◆ What to produce
Line by line, copy the records below exactly and leave the pictures out.

◆ Records for processing

□ □ □ □ □

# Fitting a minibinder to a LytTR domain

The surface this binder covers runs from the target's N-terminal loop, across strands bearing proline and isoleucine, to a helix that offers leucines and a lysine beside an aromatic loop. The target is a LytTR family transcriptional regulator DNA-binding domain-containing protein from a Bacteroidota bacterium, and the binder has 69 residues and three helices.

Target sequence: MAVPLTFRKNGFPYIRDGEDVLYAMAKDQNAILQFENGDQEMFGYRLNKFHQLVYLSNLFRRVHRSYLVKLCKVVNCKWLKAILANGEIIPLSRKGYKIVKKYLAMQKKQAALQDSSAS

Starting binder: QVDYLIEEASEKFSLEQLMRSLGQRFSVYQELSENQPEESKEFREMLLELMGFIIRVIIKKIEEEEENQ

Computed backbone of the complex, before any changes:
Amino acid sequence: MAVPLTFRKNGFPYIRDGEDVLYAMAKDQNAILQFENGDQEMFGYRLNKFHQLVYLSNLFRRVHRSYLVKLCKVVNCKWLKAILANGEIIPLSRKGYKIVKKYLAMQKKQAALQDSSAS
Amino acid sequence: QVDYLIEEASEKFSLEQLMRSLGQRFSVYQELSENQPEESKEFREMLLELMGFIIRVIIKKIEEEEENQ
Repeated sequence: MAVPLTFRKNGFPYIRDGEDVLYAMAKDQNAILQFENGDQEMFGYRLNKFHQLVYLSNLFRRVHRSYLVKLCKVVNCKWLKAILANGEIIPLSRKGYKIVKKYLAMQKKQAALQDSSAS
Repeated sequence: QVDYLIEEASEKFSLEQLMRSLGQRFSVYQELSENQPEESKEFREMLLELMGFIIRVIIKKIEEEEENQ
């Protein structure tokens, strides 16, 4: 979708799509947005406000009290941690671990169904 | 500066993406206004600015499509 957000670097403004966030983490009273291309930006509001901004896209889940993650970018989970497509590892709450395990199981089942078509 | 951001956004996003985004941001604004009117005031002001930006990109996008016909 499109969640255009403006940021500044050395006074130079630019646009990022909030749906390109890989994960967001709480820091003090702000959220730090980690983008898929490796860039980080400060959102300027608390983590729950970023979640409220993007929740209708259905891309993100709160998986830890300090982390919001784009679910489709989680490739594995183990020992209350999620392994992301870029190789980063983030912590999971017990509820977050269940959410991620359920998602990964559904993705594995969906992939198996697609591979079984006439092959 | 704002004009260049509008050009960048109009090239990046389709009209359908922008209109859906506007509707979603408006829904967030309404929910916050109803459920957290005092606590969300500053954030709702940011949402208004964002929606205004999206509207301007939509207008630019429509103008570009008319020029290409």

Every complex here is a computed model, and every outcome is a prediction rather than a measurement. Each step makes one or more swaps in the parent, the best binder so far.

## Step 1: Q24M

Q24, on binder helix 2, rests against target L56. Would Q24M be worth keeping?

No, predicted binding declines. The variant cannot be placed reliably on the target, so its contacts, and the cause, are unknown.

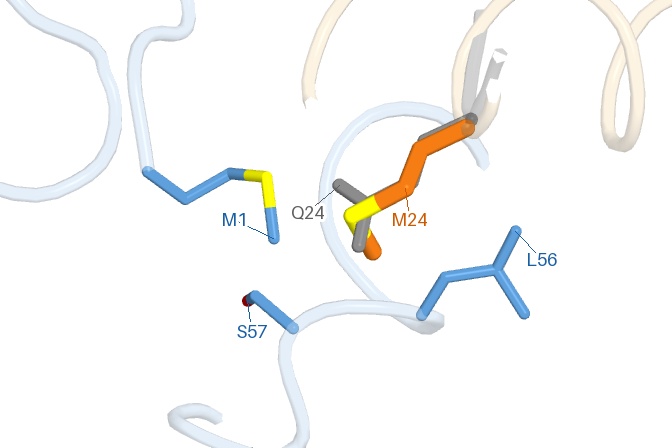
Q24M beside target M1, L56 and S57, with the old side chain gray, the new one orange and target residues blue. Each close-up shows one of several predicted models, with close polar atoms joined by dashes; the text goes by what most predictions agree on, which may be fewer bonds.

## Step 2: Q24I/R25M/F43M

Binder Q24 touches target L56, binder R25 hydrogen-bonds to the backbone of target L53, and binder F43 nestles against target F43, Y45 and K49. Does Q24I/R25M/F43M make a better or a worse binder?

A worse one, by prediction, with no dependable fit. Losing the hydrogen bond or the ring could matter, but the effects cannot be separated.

□ □ □ □ □

◆ Solution for this problem
# Fitting a minibinder to a LytTR domain

The surface this binder covers runs from the target's N-terminal loop, across strands bearing proline and isoleucine, to a helix that offers leucines and a lysine beside an aromatic loop. The target is a LytTR family transcriptional regulator DNA-binding domain-containing protein from a Bacteroidota bacterium, and the binder has 69 residues and three helices.

Target sequence: MAVPLTFRKNGFPYIRDGEDVLYAMAKDQNAILQFENGDQEMFGYRLNKFHQLVYLSNLFRRVHRSYLVKLCKVVNCKWLKAILANGEIIPLSRKGYKIVKKYLAMQKKQAALQDSSAS

Starting binder: QVDYLIEEASEKFSLEQLMRSLGQRFSVYQELSENQPEESKEFREMLLELMGFIIRVIIKKIEEEEENQ

Computed backbone of the complex, before any changes:
Amino acid sequence: MAVPLTFRKNGFPYIRDGEDVLYAMAKDQNAILQFENGDQEMFGYRLNKFHQLVYLSNLFRRVHRSYLVKLCKVVNCKWLKAILANGEIIPLSRKGYKIVKKYLAMQKKQAALQDSSAS
Amino acid sequence: QVDYLIEEASEKFSLEQLMRSLGQRFSVYQELSENQPEESKEFREMLLELMGFIIRVIIKKIEEEEENQ
Repeated sequence: MAVPLTFRKNGFPYIRDGEDVLYAMAKDQNAILQFENGDQEMFGYRLNKFHQLVYLSNLFRRVHRSYLVKLCKVVNCKWLKAILANGEIIPLSRKGYKIVKKYLAMQKKQAALQDSSAS
Repeated sequence: QVDYLIEEASEKFSLEQLMRSLGQRFSVYQELSENQPEESKEFREMLLELMGFIIRVIIKKIEEEEENQ
């Protein structure tokens, strides 16, 4: 979708799509947005406000009290941690671990169904 | 500066993406206004600015499509 957000670097403004966030983490009273291309930006509001901004896209889940993650970018989970497509590892709450395990199981089942078509 | 951001956004996003985004941001604004009117005031002001930006990109996008016909 499109969640255009403006940021500044050395006074130079630019646009990022909030749906390109890989994960967001709480820091003090702000959220730090980690983008898929490796860039980080400060959102300027608390983590729950970023979640409220993007929740209708259905891309993100709160998986830890300090982390919001784009679910489709989680490739594995183990020992209350999620392994992301870029190789980063983030912590999971017990509820977050269940959410991620359920998602990964559904993705594995969906992939198996697609591979079984006439092959 | 704002004009260049509008050009960048109009090239990046389709009209359908922008209109859906506007509707979603408006829904967030309404929910916050109803459920957290005092606590969300500053954030709702940011949402208004964002929606205004999206509207301007939509207008630019429509103008570009008319020029290409």

Every complex here is a computed model, and every outcome is a prediction rather than a measurement. Each step makes one or more swaps in the parent, the best binder so far.

## Step 1: Q24M

Q24, on binder helix 2, rests against target L56. Would Q24M be worth keeping?

No, predicted binding declines. The variant cannot be placed reliably on the target, so its contacts, and the cause, are unknown.

Q24M beside target M1, L56 and S57, with the old side chain gray, the new one orange and target residues blue. Each close-up shows one of several predicted models, with close polar atoms joined by dashes; the text goes by what most predictions agree on, which may be fewer bonds.

## Step 2: Q24I/R25M/F43M

Binder Q24 touches target L56, binder R25 hydrogen-bonds to the backbone of target L53, and binder F43 nestles against target F43, Y45 and K49. Does Q24I/R25M/F43M make a better or a worse binder?

A worse one, by prediction, with no dependable fit. Losing the hydrogen bond or the ring could matter, but the effects cannot be separated.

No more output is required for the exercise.